A critical vulnerability to defend against: the alg: none attack. Early JWT libraries accepted tokens with algorithm set to none and no signature. Always explicitly specify the expected algorithm when verifying — never trust the algorithm from the token header alone.
Stateless JWT Validation
The primary advantage of JWTs is stateless validation. A resource server can verify a JWT by: (1) decoding the header to get the key ID (kid), (2) fetching the corresponding public key from the authorization server’s JWKS endpoint (cached), (3) verifying the signature cryptographically, (4) checking that exp is in the future, iss matches the expected issuer, and aud includes the service’s identifier. No database lookup, no network call to the authorization server per request. This enables horizontal scaling with no shared session state.

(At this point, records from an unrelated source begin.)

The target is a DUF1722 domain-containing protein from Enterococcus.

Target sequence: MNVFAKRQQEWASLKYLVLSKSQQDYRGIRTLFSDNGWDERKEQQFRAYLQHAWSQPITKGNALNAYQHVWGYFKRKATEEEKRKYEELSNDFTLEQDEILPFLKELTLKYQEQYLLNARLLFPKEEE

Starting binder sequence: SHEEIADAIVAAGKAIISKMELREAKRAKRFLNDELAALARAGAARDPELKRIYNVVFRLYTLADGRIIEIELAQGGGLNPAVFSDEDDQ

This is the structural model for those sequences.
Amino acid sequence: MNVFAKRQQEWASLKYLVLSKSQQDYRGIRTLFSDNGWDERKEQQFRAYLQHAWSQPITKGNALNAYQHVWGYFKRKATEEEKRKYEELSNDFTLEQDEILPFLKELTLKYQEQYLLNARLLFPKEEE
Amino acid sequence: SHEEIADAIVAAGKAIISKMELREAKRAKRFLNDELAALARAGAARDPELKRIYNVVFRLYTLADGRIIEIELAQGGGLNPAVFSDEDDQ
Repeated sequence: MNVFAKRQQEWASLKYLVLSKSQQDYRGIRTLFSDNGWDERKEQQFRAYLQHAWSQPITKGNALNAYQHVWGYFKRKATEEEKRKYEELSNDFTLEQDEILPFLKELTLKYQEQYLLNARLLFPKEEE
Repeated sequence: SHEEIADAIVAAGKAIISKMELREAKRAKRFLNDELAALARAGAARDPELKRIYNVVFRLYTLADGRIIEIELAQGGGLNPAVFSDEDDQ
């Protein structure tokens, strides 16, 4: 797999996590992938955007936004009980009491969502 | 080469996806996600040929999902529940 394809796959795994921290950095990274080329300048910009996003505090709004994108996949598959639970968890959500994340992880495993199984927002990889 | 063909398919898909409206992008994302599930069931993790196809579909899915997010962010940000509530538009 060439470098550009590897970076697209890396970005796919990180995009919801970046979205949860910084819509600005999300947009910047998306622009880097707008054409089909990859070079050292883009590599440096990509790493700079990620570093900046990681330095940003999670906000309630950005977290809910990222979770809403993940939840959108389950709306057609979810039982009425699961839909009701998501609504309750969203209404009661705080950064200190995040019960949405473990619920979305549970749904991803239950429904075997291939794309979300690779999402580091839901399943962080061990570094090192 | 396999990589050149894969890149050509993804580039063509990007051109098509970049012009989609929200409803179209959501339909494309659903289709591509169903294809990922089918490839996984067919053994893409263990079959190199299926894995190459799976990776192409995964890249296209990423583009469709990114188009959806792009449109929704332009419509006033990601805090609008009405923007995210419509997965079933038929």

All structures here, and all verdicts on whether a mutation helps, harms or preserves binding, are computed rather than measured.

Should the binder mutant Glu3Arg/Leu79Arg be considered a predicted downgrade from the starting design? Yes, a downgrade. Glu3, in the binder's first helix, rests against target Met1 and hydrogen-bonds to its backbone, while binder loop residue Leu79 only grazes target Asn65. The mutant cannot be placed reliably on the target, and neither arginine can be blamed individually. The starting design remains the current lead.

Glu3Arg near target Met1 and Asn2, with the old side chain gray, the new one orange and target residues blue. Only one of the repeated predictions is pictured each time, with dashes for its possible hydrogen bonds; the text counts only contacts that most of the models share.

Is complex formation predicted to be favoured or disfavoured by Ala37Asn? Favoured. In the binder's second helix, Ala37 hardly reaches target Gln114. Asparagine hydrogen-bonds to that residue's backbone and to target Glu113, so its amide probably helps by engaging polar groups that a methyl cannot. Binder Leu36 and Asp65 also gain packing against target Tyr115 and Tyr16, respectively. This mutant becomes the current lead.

Resource servers should cache the JWKS response (respecting Cache-Control) but implement cache-busting on unknown kid values to support key rotation without downtime.
JWT Revocation Problem and Refresh Token Rotation
JWTs are self-contained and stateless, which creates a fundamental problem: you cannot invalidate a valid token before it expires. If a user’s account is compromised and their access token is revoked in the database, the JWT is still cryptographically valid until exp. The resource server, doing stateless validation, has no way to know it was revoked.
The standard mitigations: keep access token lifetimes short (5–15 minutes) to limit the revocation window. Issue long-lived refresh tokens (days or weeks) that are stored server-side and can be revoked. When the access token expires, the client uses the refresh token to get a new one. For strict revocation requirements, maintain a token blacklist in Redis (keyed by jti) and check it on every request — at the cost of a Redis round-trip, eliminating full statefulness.
Refresh token rotation improves security: each use of a refresh token invalidates the old one and issues a new one. If a refresh token is stolen and used by an attacker, the next legitimate use by the real client will fail (the old token is gone), alerting the system to a potential compromise. Many authorization servers implement reuse detection: if a rotated (already-used) refresh token is presented, all tokens for that session are immediately revoked.
OpenID Connect
OpenID Connect (OIDC) is a thin identity layer built on top of OAuth 2.0. OAuth 2.0 handles authorization ("can this app access this resource?") but says nothing about who the user is. OIDC adds authentication ("who is this user?").
OIDC adds three things to OAuth 2.0: an id_token (a JWT returned alongside the access token that contains identity claims about the authenticated user — sub, email, name, etc.), a /userinfo endpoint (a protected resource the client can call with the access token to get additional user attributes), and standard scopes: openid (required to trigger OIDC, returns sub), profile (name, picture, locale), and email. The id_token is for the client to consume; the access token is for calling APIs. Never use the access token as proof of identity — use the id_token or /userinfo instead.